What is expected: Go line by line through the data below and work out how many lines contain "from"; the answer is that number alone.

Data records:
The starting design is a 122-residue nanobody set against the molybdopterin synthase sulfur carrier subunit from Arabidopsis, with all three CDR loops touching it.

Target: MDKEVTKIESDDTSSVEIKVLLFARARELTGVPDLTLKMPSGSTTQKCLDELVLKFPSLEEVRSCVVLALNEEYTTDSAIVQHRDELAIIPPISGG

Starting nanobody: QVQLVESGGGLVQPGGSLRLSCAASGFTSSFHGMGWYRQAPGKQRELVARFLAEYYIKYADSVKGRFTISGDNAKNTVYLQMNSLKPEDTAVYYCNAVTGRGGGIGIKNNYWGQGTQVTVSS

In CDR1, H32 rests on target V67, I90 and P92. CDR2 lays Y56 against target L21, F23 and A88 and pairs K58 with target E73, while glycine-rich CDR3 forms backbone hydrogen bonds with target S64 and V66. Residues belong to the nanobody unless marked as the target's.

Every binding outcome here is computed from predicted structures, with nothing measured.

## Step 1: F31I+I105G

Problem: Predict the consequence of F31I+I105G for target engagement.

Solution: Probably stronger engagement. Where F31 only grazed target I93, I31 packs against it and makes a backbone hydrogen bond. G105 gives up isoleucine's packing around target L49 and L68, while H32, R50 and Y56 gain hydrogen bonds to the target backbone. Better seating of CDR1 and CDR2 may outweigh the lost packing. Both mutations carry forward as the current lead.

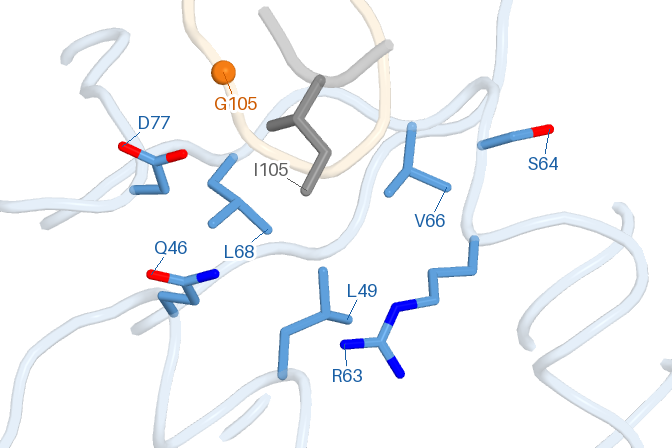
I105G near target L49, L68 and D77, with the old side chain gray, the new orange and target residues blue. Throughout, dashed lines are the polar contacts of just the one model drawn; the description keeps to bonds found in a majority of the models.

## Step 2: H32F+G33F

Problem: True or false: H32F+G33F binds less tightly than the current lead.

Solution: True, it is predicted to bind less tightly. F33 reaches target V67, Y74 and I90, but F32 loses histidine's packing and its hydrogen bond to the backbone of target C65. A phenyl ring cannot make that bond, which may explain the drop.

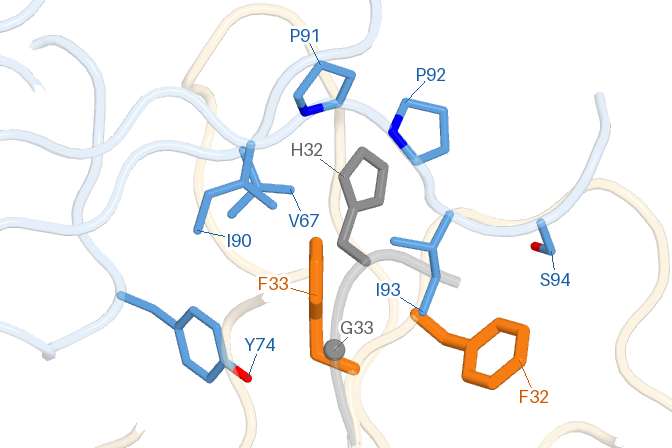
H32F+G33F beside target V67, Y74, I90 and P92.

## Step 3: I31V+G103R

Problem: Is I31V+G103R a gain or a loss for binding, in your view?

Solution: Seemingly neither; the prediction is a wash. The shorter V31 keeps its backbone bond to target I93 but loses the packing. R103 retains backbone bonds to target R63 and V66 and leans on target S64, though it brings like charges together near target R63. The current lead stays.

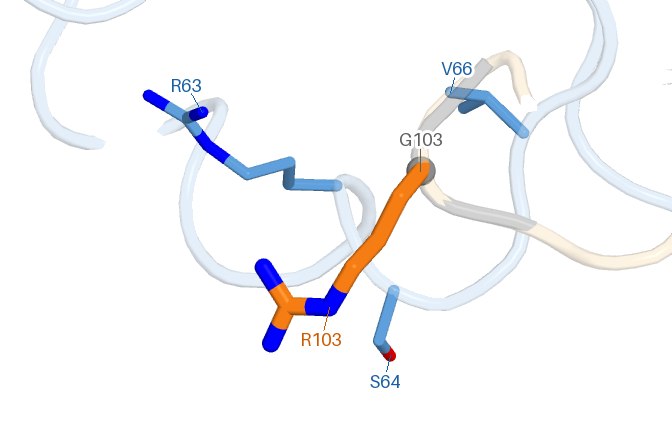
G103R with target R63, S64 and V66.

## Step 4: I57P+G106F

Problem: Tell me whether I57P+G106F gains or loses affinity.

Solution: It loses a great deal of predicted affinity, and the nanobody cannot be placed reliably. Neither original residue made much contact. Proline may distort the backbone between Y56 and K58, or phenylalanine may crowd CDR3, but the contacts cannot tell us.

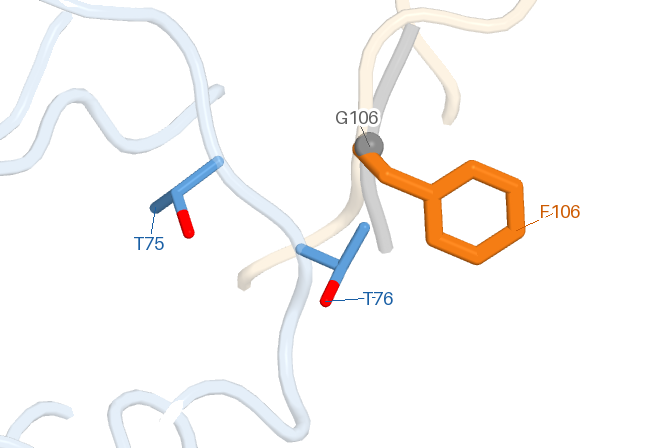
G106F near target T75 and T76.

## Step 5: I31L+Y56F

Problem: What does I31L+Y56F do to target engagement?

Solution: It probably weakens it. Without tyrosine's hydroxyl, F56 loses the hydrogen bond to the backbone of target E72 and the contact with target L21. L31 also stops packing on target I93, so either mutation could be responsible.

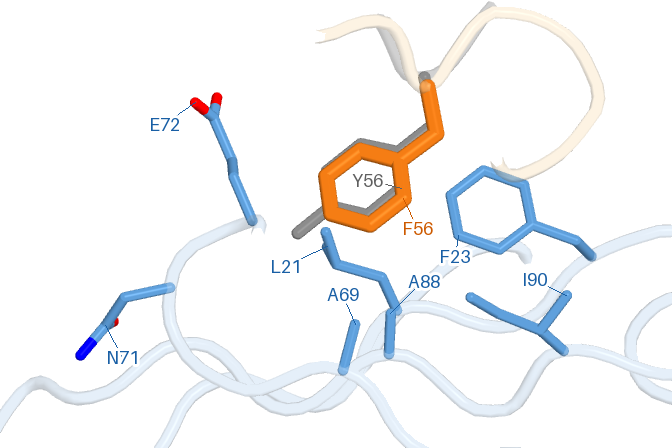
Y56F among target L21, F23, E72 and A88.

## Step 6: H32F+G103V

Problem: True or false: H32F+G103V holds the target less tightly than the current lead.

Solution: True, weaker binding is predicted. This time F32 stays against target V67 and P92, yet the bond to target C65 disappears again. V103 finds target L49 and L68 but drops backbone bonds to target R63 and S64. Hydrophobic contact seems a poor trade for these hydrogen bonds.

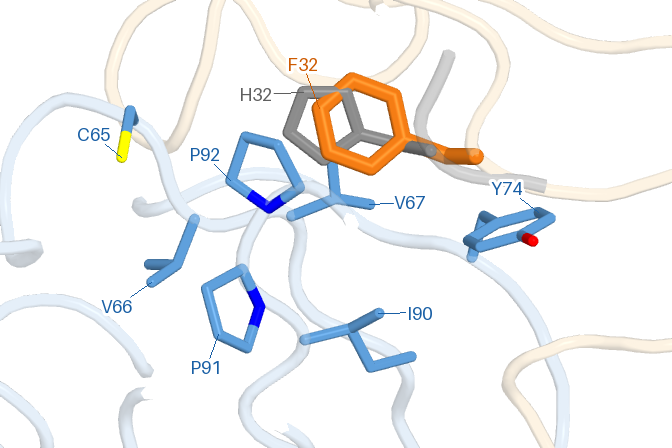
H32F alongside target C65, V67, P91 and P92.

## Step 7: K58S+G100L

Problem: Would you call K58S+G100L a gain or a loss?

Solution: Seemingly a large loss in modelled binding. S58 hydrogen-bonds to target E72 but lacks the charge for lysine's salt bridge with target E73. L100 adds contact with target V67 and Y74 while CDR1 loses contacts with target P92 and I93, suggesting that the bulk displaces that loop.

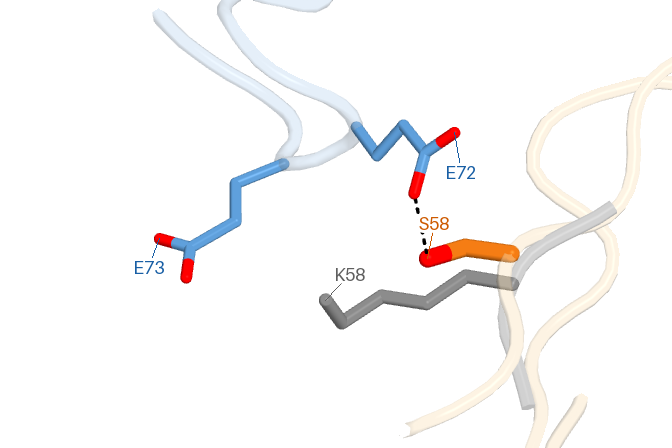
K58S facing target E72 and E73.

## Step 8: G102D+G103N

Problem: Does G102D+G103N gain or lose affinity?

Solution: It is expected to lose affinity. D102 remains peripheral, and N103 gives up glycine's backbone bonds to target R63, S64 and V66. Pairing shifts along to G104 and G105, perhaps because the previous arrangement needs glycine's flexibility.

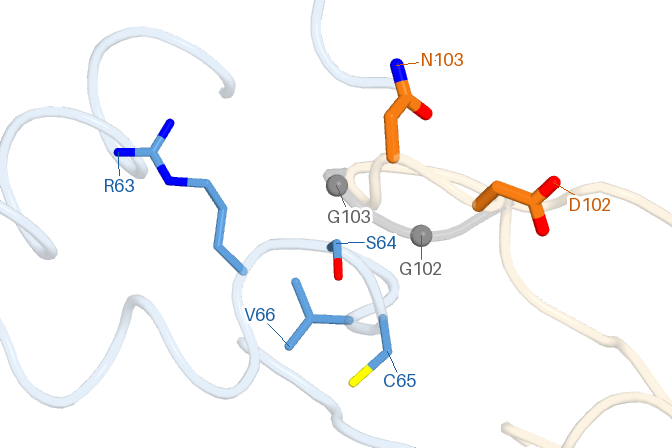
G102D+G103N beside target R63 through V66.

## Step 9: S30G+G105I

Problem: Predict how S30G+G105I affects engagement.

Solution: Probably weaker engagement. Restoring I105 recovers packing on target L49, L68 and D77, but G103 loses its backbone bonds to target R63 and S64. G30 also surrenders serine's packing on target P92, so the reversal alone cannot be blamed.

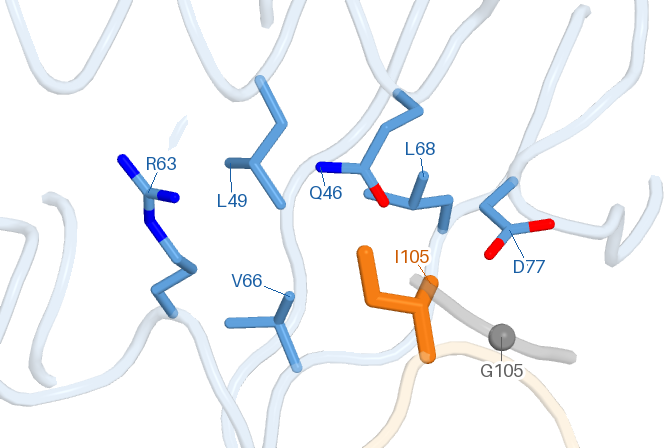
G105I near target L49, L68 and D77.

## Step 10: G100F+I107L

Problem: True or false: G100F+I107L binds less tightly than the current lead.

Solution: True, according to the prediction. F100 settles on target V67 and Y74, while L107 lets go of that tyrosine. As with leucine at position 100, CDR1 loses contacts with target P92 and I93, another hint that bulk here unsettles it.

Answer space: 2